The glow of giving is more meaningful if the money used to fund their community activities were sourced from the traditional sources — donations from international organizations, private sector philanthropists, fund raising campaigns, etc. — and not from government coffers.

Much of the corruption associated with the NGO scam could have been avoided had the NGOs stuck to their traditional roles instead of getting involved as contractors for activities and projects funded in the national or local budgets.

The non-existent projects supposedly implemented by some true and some fake NGOs could have been avoided had the Department of Budget and Management (DBM) and the implementing agencies been more conscientious, prudent, and careful in exercising their respective duties.

The DBM has abused its power by deviating almost at will from the spending program authorized by Congress. It was in 2012 that a huge chunk of discretionary spending took place as part of the controversial Disbursement Acceleration Program (DAP).

In 2012, Congress authorized the President to disburse P18.2 billion for subsidy. Yet, the Executive Department spent P24.1 billion, an increase of P6 billion, or a 32.7% percentage deviation.

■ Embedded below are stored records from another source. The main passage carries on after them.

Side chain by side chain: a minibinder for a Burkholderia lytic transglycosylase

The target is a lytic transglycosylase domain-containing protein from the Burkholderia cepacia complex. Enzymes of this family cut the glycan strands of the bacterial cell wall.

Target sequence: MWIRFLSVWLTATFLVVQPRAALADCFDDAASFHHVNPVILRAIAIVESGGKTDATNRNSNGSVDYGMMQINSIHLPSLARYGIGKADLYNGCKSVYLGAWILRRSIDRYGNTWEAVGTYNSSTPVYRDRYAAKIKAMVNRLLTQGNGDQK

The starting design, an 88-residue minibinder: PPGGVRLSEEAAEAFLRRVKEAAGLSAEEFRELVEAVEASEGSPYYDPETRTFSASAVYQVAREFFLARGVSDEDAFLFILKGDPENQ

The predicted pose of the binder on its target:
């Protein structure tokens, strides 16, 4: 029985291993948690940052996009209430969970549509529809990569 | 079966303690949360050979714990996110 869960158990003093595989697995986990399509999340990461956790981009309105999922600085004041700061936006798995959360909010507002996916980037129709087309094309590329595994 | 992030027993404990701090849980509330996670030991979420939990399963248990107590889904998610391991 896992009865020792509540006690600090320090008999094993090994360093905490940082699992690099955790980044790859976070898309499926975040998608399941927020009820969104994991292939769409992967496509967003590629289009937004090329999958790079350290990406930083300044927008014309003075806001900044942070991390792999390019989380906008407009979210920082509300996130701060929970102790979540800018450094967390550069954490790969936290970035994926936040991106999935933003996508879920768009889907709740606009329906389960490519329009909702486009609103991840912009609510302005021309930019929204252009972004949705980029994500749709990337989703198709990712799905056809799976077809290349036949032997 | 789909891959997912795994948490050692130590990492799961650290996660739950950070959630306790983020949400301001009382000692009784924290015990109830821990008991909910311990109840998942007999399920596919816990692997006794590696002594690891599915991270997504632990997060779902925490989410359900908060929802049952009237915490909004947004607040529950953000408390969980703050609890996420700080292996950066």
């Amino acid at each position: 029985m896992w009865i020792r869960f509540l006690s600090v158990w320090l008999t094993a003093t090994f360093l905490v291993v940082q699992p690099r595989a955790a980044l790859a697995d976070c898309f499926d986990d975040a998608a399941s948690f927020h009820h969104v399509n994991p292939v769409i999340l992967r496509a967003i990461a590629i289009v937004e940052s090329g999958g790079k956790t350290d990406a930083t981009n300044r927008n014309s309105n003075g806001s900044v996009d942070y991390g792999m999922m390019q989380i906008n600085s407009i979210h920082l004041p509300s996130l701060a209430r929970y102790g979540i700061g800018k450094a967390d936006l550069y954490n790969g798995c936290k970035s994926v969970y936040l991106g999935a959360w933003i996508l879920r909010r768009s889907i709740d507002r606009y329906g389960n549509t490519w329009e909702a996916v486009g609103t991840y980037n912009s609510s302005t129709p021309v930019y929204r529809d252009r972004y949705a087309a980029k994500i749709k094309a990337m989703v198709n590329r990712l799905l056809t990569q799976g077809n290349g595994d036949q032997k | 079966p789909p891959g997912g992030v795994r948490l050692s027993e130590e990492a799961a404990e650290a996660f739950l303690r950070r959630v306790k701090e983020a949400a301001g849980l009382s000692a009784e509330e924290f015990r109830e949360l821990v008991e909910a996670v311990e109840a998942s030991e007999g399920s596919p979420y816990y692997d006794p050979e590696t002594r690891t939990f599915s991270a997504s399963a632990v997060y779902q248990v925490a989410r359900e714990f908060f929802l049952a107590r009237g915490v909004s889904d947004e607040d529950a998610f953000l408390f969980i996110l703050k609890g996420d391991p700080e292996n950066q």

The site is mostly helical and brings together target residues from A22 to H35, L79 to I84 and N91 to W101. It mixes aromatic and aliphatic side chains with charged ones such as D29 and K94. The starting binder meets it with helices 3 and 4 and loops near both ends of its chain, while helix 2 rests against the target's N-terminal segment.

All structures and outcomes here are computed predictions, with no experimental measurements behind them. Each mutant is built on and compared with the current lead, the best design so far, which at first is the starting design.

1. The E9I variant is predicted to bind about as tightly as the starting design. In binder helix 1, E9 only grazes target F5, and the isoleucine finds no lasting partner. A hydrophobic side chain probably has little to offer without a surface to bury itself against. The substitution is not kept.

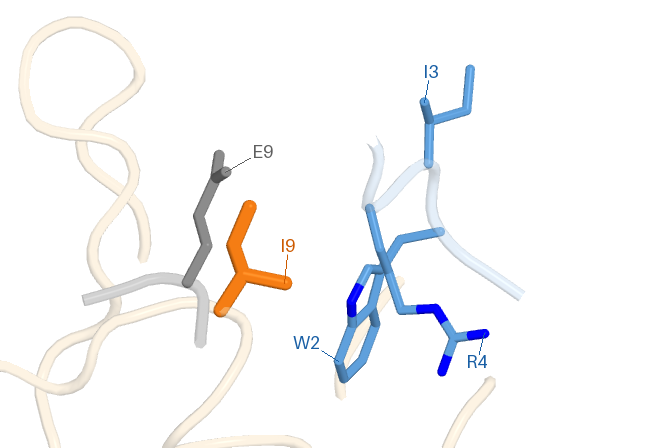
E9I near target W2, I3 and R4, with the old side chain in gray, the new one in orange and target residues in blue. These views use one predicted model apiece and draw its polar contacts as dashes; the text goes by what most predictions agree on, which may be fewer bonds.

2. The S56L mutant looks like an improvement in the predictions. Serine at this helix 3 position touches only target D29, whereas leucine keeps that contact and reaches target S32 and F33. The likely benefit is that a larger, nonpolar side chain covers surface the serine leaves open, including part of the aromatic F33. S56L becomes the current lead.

In 2012, Congress authorized the President to spend P2.1 billion for equity. Yet, he spent P21.3 billion, an increase of P19.3 billion, or a 926% percentage deviation.

How much of this discretionary spending is legal and how much is illegal? This question would have been easy to answer if there were a Freedom of Information (FOI) Act in place. No wonder the Aquino III administration has moved heaven and earth to derail the passage of the FOI bill!

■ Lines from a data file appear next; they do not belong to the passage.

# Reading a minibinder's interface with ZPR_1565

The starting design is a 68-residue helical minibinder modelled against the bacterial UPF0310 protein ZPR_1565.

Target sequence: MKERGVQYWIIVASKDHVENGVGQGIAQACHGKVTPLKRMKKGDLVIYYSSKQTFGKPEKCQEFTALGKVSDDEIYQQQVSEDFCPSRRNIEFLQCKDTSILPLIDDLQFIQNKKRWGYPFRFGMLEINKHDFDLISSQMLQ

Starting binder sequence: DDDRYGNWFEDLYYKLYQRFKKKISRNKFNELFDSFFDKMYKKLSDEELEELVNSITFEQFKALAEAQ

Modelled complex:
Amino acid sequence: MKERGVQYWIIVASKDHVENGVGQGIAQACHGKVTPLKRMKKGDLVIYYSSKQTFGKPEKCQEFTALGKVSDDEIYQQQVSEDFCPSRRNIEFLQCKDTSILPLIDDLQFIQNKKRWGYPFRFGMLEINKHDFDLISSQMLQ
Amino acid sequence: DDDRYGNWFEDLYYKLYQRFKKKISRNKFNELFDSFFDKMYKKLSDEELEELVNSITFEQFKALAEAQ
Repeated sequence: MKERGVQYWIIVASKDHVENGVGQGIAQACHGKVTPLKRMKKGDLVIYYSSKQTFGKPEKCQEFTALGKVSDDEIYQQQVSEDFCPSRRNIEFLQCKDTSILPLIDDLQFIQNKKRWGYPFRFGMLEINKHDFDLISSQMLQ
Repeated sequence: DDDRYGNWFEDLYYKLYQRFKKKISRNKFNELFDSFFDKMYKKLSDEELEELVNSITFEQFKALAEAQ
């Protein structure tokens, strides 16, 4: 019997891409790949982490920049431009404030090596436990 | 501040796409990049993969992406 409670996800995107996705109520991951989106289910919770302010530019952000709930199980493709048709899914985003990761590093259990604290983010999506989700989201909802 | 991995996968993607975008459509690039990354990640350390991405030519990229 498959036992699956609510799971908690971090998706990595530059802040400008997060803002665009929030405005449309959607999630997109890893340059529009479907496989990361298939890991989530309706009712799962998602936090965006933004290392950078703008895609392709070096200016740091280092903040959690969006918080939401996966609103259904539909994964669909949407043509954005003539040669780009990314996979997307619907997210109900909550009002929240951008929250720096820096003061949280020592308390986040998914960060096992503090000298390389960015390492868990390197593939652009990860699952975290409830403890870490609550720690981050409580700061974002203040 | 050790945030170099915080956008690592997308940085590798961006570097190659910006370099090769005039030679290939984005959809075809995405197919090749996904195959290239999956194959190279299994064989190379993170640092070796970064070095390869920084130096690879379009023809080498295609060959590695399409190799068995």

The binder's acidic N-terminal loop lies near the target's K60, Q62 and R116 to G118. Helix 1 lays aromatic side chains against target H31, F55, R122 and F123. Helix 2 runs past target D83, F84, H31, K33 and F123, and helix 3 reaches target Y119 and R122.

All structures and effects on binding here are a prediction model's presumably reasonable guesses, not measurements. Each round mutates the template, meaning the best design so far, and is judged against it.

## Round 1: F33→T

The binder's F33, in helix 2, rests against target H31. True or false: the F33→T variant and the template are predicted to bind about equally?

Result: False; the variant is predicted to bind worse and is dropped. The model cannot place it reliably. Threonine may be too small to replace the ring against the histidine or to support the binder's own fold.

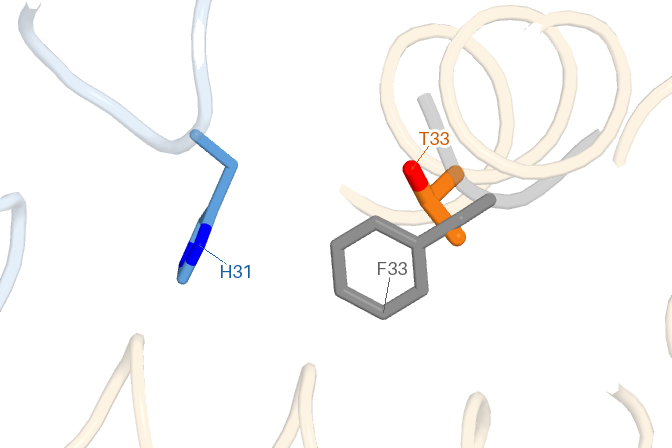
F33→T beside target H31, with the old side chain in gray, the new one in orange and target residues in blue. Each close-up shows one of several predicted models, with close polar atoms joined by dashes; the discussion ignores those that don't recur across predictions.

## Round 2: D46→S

CONDITIONS FOR TRANSFER OF PUBLIC FUNDS TO NGOS

Strictly speaking, the General Appropriations Act (GAA) allows the transfer of funds (not only Priority Development Assistance Fund, PDAF) to civil society organizations (CSOs), NGOs or people’s organizations (POs) as implementors of programs and projects but under well-defined conditions.

First, the transfer should follow the rules defined in Resolution No. 12-2007 of the Government Procurement and Policy Board. The rules where issued in response to the provision in the 2007 GAA allocating P250 million for the construction of buildings that was made available to NGOs, including the Federation of Filipino Chambers of Commerce and Industry, Inc. (FFCCII). These have been the most authoritative rules on the use of NGOs as service providers or contractors.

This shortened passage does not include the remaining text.